**TO DO:** Nothing but the exact lines from the one containing "V54N among target R7, L8, T9 and L59." through the last line of the records below belongs in your answer.

**DATASET EXTRACT:**
[Start of Attachment]
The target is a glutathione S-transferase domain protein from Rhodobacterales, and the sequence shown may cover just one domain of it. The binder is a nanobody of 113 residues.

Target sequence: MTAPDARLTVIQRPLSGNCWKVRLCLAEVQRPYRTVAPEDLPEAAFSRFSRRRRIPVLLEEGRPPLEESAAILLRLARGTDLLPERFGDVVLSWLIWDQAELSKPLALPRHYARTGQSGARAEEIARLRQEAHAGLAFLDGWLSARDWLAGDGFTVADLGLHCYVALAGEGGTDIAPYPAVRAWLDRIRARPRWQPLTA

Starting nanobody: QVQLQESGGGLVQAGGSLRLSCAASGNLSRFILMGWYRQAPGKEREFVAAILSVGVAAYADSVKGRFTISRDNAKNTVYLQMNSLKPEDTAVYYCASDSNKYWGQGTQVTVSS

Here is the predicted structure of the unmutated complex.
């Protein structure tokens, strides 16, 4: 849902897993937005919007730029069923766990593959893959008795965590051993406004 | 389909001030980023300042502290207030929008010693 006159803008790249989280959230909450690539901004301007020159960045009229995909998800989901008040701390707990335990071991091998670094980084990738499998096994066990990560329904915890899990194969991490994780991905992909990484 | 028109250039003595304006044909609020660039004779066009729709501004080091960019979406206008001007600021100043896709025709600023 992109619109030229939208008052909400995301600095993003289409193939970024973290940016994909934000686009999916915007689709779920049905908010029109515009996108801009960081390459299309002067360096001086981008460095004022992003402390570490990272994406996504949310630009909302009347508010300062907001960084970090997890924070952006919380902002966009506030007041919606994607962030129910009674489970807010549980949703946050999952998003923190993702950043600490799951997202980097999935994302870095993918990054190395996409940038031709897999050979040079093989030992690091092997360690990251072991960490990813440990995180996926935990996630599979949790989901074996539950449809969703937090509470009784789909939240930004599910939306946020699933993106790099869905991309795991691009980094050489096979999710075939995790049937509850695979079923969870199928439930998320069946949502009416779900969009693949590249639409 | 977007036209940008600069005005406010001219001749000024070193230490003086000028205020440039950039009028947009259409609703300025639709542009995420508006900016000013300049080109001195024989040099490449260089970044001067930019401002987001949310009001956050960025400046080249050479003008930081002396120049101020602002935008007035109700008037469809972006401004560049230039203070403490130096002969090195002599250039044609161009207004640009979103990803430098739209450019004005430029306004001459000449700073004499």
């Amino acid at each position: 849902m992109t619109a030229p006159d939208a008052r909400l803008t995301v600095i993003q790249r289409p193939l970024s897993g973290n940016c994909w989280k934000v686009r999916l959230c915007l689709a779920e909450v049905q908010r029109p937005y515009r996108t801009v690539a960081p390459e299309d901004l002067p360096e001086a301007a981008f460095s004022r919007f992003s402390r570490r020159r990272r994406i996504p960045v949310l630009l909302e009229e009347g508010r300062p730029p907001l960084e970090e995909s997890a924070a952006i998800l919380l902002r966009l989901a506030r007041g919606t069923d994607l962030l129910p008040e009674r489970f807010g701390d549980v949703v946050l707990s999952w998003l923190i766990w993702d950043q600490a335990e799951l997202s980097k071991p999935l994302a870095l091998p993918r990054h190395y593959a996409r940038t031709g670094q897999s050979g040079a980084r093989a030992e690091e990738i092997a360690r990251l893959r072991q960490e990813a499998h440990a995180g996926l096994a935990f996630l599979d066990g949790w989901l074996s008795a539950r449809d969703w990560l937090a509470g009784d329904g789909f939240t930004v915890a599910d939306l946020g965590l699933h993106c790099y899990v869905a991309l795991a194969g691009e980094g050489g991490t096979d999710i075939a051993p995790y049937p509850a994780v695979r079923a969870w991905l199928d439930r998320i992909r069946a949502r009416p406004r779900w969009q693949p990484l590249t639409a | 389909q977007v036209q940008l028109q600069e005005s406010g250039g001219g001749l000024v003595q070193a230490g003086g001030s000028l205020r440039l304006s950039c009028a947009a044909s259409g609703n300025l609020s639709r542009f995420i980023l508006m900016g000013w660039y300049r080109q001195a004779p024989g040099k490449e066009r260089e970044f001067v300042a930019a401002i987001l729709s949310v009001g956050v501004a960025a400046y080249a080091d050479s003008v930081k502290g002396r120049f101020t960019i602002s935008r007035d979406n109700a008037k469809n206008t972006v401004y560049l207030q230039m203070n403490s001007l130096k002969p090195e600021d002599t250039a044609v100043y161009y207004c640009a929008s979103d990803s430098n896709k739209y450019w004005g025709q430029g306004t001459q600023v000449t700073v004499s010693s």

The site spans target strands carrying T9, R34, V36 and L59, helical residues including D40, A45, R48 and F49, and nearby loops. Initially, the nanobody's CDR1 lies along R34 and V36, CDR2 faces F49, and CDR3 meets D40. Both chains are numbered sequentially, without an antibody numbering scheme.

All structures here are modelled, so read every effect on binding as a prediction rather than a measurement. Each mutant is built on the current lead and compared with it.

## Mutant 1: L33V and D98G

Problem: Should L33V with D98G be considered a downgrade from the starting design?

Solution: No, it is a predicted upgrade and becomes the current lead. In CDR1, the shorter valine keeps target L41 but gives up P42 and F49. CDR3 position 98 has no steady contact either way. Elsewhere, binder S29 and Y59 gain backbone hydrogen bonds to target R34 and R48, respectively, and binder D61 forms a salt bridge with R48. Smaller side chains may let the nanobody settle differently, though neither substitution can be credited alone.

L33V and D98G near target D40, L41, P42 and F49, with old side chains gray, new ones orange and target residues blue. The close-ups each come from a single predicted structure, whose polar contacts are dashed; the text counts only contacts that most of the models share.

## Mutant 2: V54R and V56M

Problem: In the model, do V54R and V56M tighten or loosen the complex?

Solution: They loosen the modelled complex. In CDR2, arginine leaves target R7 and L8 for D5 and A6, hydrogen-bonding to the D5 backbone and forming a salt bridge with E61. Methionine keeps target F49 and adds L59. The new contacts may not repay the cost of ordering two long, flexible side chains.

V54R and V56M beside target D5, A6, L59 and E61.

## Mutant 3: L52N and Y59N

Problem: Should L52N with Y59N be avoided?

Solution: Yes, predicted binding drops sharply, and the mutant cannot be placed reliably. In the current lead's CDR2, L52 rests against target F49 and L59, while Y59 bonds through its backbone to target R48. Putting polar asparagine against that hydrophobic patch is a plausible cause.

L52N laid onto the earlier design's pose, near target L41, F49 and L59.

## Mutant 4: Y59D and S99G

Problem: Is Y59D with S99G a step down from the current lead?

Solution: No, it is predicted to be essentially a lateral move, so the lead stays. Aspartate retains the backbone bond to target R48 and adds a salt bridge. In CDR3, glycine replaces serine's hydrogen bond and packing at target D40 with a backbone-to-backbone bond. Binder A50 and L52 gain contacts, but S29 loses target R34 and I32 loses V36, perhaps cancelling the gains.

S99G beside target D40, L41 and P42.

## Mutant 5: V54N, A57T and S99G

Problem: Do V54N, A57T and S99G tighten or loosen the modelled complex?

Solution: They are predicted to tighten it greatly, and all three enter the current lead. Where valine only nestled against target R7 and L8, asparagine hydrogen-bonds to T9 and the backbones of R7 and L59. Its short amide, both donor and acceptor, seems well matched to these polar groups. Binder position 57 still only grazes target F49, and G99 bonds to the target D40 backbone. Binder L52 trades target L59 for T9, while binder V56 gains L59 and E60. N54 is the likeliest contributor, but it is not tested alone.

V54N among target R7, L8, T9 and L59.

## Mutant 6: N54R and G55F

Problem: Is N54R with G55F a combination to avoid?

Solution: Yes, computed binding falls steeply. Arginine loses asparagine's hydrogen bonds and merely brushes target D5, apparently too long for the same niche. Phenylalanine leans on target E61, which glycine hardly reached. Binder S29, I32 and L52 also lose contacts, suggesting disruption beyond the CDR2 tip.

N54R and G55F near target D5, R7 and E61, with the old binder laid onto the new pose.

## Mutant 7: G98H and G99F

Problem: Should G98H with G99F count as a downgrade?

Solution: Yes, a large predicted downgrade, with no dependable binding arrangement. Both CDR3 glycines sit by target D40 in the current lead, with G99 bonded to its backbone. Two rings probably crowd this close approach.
[End of Attachment]
**RESULT:**
V54N among target R7, L8, T9 and L59.

## Mutant 6: N54R and G55F

Problem: Is N54R with G55F a combination to avoid?

Solution: Yes, computed binding falls steeply. Arginine loses asparagine's hydrogen bonds and merely brushes target D5, apparently too long for the same niche. Phenylalanine leans on target E61, which glycine hardly reached. Binder S29, I32 and L52 also lose contacts, suggesting disruption beyond the CDR2 tip.

N54R and G55F near target D5, R7 and E61, with the old binder laid onto the new pose.

## Mutant 7: G98H and G99F

Problem: Should G98H with G99F count as a downgrade?

Solution: Yes, a large predicted downgrade, with no dependable binding arrangement. Both CDR3 glycines sit by target D40 in the current lead, with G99 bonded to its backbone. Two rings probably crowd this close approach.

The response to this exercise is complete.